> [ABOUT THIS EXERCISE] Copy exactly, please, each line of the data below until the line that contains "The predicted pose" has been copied, beginning at the top.

Dataset items
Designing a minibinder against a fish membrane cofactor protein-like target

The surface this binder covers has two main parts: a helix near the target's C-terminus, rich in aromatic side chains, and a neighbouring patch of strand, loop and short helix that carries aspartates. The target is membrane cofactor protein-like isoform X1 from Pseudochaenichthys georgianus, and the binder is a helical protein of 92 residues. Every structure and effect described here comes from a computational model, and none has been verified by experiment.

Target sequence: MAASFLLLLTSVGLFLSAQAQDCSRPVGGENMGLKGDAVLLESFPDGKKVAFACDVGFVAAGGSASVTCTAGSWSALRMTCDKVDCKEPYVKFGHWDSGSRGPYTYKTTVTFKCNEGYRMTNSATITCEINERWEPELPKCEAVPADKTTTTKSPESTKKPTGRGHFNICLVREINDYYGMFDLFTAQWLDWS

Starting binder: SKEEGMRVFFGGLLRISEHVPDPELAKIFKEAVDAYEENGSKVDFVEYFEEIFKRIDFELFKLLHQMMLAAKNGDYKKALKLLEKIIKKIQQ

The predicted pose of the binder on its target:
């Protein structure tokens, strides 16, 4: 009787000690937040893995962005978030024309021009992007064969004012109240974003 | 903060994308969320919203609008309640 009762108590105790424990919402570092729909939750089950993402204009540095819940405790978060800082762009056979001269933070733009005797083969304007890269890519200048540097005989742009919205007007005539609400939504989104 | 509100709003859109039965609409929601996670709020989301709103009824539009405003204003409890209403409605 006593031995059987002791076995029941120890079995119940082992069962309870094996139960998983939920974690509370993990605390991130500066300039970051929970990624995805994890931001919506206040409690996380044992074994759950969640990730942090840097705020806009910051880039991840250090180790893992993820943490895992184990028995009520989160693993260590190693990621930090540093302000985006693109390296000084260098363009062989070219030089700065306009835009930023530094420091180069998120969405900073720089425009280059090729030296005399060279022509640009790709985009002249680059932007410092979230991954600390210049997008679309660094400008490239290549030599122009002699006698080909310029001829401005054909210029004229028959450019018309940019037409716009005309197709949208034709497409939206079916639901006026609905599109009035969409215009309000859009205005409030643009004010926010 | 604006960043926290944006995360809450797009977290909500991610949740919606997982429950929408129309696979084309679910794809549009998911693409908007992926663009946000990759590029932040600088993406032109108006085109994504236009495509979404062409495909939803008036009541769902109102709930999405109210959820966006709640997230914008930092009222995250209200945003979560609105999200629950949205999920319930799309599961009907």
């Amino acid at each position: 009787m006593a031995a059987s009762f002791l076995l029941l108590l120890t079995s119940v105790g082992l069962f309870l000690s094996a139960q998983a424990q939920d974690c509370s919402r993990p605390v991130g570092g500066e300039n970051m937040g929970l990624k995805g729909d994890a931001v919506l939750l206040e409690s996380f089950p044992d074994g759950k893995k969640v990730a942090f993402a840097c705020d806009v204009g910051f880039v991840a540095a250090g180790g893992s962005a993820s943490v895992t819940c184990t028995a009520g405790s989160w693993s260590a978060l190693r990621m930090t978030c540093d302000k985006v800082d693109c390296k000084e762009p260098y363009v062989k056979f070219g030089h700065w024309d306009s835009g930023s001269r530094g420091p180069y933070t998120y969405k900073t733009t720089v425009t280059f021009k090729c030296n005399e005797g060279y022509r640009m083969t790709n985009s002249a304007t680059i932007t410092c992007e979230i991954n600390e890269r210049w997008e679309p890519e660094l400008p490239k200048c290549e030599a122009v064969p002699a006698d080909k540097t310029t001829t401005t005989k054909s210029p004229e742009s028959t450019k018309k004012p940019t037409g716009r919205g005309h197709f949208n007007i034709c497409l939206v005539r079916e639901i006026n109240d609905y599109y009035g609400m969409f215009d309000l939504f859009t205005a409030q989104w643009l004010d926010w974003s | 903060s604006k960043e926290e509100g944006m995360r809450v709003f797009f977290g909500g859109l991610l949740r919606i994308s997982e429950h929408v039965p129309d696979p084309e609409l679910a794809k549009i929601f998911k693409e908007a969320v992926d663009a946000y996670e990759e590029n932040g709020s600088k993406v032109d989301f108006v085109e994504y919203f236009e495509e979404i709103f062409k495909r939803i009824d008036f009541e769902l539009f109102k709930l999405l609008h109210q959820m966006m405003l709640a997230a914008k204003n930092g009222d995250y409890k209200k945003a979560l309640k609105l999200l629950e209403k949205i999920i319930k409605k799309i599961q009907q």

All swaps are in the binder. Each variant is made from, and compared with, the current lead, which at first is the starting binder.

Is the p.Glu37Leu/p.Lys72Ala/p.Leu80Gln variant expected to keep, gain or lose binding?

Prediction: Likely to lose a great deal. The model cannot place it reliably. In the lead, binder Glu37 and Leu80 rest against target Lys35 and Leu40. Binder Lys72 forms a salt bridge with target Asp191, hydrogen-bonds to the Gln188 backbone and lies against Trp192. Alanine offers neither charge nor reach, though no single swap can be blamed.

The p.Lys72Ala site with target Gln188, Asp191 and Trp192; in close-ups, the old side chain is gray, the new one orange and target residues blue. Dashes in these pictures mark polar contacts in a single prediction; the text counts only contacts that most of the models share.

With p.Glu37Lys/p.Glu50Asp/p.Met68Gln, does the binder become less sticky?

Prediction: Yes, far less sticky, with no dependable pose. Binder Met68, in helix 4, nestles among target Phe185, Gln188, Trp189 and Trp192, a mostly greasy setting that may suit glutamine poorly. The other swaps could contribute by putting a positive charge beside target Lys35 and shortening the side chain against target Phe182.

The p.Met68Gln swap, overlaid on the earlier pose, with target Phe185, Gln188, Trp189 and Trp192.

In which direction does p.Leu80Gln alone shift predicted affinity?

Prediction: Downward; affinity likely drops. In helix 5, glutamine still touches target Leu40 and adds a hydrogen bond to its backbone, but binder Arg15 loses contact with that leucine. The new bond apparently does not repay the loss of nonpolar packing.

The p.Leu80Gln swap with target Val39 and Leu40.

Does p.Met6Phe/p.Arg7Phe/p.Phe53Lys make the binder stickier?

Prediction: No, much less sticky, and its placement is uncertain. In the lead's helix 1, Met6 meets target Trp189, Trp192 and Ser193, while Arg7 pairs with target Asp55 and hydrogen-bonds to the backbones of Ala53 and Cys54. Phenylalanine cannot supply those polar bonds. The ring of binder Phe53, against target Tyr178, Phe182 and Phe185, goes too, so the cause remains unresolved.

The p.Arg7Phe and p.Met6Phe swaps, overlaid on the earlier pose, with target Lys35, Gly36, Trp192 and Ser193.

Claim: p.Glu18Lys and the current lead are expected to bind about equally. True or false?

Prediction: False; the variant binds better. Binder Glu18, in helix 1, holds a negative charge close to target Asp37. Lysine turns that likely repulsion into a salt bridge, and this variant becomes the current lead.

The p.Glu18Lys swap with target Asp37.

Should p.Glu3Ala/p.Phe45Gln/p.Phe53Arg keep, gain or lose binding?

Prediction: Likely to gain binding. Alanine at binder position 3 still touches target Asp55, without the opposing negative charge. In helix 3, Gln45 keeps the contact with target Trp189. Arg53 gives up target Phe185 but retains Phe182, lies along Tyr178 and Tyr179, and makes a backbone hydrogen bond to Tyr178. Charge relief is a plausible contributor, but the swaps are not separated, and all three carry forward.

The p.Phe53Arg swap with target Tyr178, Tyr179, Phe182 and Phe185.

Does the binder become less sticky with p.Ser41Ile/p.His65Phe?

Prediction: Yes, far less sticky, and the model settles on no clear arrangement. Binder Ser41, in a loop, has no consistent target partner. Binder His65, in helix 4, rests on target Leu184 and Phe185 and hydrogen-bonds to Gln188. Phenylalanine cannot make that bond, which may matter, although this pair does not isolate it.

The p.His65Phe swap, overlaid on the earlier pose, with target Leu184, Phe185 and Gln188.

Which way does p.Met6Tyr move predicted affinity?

> [RESULT OF THE TASK]
Designing a minibinder against a fish membrane cofactor protein-like target

The surface this binder covers has two main parts: a helix near the target's C-terminus, rich in aromatic side chains, and a neighbouring patch of strand, loop and short helix that carries aspartates. The target is membrane cofactor protein-like isoform X1 from Pseudochaenichthys georgianus, and the binder is a helical protein of 92 residues. Every structure and effect described here comes from a computational model, and none has been verified by experiment.

Target sequence: MAASFLLLLTSVGLFLSAQAQDCSRPVGGENMGLKGDAVLLESFPDGKKVAFACDVGFVAAGGSASVTCTAGSWSALRMTCDKVDCKEPYVKFGHWDSGSRGPYTYKTTVTFKCNEGYRMTNSATITCEINERWEPELPKCEAVPADKTTTTKSPESTKKPTGRGHFNICLVREINDYYGMFDLFTAQWLDWS

Starting binder: SKEEGMRVFFGGLLRISEHVPDPELAKIFKEAVDAYEENGSKVDFVEYFEEIFKRIDFELFKLLHQMMLAAKNGDYKKALKLLEKIIKKIQQ

The predicted pose of the binder on its target:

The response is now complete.